Multiple images per sample


(Feras) #1

I was wondering what’s the standard approach when dealing with multiple pictures per sample in order to classify it.
Im currently doing this competition: https://www.kaggle.com/c/two-sigma-connect-rental-listing-inquiries
The thing is it has both tabular and image data, each line in the table has a several images that should be used in order to classify in one of 3 cartegories.

The approach I’ve settled upon so far is just train an image network separately, that would classify images, and train a separate network for the tabular data. Then for each row, duplicate the tabular data and feed, pair with a single image and feed the pairs of X (image, table data) through the CNN input and tabular input layers respectively, generate X predictions and average them.

Im wondering if there are better ways to do that especially with Keras in mind, right now Keras expects a single sample per evaluation, so it’s hard to make all the metrics play nice with this approach and I have to do manual aggregation of the metrics for performance.

Thanks!


(Tait Larson) #2

How did this approach work?

I’d love to hear more about approaches to make one prediction based on several images.

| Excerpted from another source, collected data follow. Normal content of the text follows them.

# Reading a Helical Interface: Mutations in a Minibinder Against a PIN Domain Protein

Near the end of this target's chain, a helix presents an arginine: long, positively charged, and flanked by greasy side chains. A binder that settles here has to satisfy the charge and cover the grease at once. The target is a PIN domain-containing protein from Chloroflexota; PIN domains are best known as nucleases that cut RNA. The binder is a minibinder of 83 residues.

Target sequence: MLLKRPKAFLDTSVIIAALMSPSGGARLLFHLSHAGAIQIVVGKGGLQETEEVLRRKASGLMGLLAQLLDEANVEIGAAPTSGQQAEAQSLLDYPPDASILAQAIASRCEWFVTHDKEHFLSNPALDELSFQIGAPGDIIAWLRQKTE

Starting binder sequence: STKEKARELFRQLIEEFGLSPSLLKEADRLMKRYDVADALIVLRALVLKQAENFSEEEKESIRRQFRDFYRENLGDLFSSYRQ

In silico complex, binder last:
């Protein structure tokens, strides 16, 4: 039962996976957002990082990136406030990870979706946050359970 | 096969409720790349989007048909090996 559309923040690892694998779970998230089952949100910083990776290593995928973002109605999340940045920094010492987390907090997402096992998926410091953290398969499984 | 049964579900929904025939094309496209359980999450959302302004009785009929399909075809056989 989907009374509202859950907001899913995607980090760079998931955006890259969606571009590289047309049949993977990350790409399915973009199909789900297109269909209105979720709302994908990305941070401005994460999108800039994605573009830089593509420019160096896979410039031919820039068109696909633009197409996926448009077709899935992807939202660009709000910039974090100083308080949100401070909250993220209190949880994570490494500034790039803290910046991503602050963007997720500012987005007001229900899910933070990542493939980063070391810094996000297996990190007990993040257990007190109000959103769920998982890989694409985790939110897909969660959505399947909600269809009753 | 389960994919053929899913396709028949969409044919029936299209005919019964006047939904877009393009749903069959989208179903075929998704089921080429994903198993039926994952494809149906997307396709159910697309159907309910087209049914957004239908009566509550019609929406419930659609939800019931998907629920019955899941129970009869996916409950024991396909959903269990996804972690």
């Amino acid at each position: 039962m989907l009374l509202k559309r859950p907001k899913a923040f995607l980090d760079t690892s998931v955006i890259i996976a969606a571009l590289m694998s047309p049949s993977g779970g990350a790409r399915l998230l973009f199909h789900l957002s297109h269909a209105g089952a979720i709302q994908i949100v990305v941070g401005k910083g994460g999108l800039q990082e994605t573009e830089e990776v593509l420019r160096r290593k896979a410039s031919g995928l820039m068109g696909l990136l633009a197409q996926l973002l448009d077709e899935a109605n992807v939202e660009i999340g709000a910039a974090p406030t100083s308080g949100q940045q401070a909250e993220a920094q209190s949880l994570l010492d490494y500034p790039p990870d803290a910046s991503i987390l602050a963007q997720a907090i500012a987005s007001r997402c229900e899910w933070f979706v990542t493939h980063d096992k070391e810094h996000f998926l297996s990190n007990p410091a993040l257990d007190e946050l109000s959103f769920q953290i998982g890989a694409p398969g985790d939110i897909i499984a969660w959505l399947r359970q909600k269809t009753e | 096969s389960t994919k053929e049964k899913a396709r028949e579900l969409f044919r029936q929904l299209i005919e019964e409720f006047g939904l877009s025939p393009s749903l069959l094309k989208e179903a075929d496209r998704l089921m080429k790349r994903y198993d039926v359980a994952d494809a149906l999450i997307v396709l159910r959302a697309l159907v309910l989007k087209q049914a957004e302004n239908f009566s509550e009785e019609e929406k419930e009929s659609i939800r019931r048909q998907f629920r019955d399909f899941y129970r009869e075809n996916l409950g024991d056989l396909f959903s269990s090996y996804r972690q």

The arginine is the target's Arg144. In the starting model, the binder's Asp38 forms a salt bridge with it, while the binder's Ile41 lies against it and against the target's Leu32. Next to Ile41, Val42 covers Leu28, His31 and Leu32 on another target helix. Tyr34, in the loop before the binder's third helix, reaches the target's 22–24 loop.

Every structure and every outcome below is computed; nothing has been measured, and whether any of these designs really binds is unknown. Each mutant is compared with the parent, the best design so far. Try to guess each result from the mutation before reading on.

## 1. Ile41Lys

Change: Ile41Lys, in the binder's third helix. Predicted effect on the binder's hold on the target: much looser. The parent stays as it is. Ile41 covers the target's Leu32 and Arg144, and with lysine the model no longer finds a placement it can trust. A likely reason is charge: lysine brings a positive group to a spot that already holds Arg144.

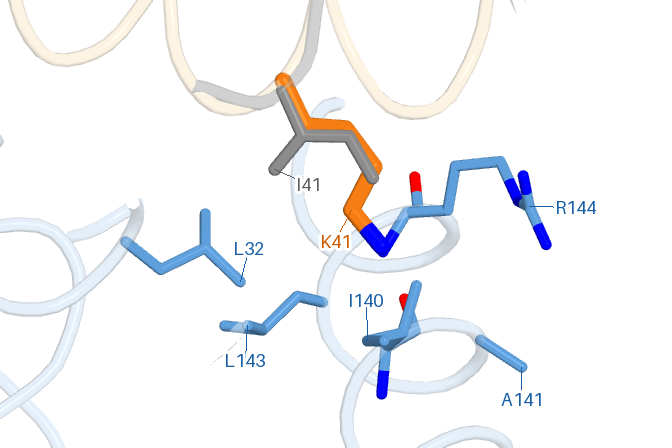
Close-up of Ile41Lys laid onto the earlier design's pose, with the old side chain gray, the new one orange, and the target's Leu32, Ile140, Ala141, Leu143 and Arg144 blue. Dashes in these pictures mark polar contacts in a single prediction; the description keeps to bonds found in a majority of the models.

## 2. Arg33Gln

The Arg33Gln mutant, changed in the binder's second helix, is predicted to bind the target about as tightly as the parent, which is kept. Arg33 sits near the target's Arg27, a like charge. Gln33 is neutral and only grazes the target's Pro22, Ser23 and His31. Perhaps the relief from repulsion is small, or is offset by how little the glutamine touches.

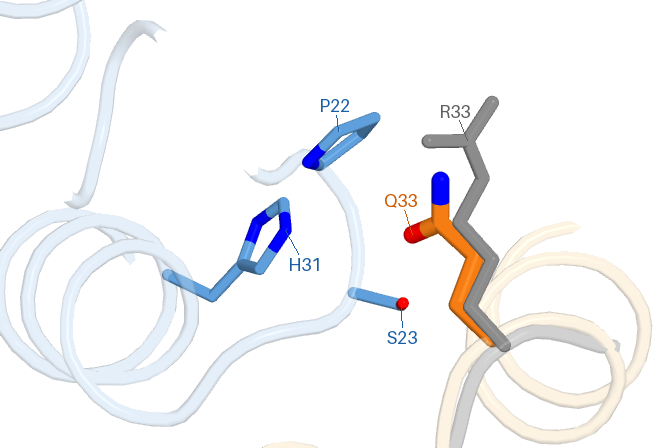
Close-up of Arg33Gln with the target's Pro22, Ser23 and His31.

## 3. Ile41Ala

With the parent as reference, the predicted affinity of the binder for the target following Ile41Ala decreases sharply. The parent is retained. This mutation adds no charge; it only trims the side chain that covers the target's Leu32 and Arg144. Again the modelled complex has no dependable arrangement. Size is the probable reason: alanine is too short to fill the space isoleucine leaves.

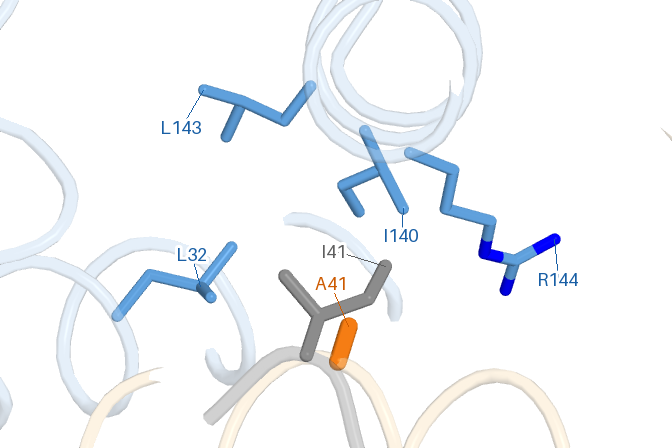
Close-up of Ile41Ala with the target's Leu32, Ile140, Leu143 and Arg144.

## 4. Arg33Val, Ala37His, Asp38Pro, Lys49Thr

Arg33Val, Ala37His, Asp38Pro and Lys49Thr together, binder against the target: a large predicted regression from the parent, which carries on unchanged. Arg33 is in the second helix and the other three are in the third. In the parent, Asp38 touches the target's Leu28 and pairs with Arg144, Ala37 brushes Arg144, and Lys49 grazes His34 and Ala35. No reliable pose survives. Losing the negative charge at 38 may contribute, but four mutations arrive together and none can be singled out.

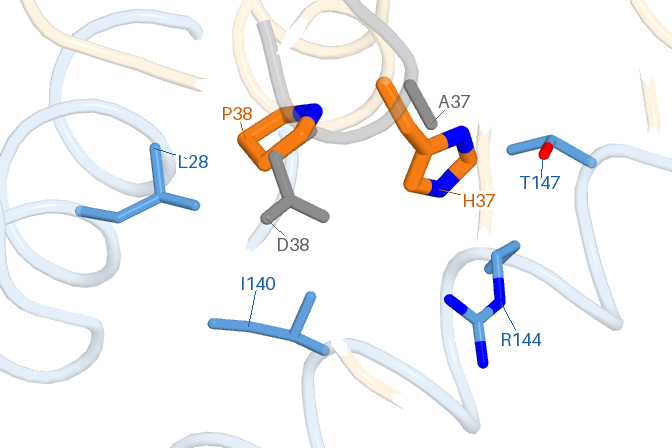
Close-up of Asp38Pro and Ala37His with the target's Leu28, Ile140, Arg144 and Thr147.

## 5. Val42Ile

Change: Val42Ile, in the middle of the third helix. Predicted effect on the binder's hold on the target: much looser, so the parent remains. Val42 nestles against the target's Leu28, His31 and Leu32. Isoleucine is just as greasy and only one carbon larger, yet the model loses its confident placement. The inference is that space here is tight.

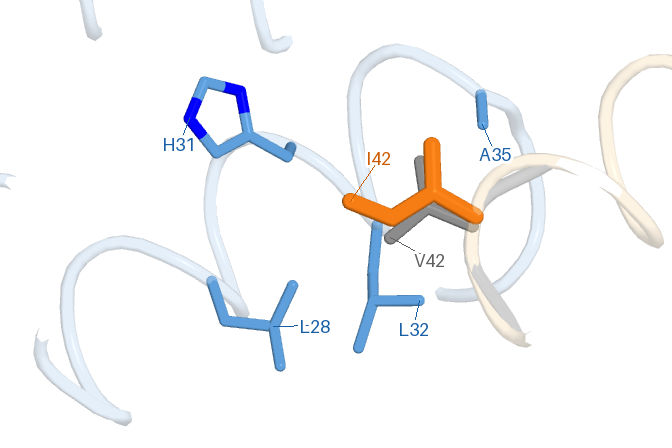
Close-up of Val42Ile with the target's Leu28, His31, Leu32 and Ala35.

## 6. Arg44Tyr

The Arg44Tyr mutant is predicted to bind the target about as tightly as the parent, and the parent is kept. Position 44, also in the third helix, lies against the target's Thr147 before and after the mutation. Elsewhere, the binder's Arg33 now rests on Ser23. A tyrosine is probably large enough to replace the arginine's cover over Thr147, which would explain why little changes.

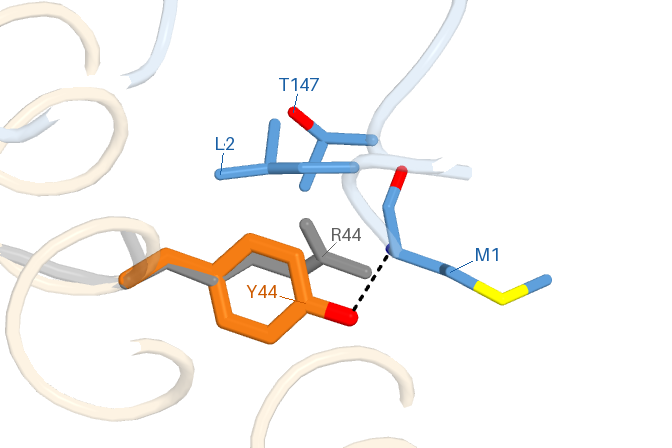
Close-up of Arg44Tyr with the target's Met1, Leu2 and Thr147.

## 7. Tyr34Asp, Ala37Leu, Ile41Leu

I have many photos of one product and I’d like to classify that product correctly. My photos of the product don’t always have the same composition. Sometimes they might be from different angles.


(Feras) #3

It depends on exactly your problem, but if you just have an odd number of pictures per product it’s best to make multiple predictions for each item and then either do a simple average or train another shallow classifier that takes the probability outputs and makes a prediction. The stacked approach makes sense only if you have a reasonable amount of data. Otherwise simpler averaging and thresholds might make sense.